# Exercise data:
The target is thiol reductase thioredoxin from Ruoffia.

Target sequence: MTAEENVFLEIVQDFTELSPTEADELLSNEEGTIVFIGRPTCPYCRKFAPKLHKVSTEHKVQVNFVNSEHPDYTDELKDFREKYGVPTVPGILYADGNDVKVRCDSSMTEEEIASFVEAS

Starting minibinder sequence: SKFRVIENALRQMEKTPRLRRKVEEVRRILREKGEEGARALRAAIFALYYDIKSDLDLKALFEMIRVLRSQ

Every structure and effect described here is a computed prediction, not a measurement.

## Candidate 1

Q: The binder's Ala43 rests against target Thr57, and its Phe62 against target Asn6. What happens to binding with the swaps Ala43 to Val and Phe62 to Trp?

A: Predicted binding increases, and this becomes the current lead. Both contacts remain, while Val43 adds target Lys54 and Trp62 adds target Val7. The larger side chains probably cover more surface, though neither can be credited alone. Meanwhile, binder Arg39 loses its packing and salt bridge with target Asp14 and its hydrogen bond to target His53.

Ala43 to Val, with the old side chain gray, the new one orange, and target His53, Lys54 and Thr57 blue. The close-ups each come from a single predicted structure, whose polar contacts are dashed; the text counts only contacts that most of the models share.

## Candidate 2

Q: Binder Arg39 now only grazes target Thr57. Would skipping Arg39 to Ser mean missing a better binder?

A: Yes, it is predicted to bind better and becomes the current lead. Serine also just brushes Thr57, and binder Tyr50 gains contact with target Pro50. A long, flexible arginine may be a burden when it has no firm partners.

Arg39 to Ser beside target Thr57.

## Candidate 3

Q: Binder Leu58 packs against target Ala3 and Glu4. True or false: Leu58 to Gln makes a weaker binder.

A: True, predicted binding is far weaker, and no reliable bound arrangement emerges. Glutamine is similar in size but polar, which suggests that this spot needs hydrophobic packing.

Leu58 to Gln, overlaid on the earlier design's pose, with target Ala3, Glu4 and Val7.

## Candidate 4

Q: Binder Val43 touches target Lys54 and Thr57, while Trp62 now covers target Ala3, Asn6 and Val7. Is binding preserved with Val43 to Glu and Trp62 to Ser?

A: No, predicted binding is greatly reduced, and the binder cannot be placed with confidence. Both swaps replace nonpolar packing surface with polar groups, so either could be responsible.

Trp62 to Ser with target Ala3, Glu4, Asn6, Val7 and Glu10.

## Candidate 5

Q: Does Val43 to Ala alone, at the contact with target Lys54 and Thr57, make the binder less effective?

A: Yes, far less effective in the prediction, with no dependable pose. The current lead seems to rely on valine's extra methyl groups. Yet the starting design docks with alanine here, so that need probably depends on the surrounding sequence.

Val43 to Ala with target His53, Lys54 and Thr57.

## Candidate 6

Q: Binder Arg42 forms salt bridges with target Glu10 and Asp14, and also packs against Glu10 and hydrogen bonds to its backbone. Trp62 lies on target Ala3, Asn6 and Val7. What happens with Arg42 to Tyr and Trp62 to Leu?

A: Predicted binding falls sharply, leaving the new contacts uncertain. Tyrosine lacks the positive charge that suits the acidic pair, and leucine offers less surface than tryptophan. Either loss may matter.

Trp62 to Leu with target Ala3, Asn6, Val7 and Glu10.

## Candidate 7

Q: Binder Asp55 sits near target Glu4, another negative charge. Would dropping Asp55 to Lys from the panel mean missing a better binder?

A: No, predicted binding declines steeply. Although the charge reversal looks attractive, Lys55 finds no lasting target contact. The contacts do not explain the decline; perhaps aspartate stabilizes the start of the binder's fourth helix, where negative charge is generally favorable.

# Instructions to follow:
Copy only the stretch running from the line containing "Trp62 to Leu with" to the final line of the entries, both ends included, exactly as it stands.

# Answer to the problem:
Trp62 to Leu with target Ala3, Asn6, Val7 and Glu10.

## Candidate 7

Q: Binder Asp55 sits near target Glu4, another negative charge. Would dropping Asp55 to Lys from the panel mean missing a better binder?

A: No, predicted binding declines steeply. Although the charge reversal looks attractive, Lys55 finds no lasting target contact. The contacts do not explain the decline; perhaps aspartate stabilizes the start of the binder's fourth helix, where negative charge is generally favorable.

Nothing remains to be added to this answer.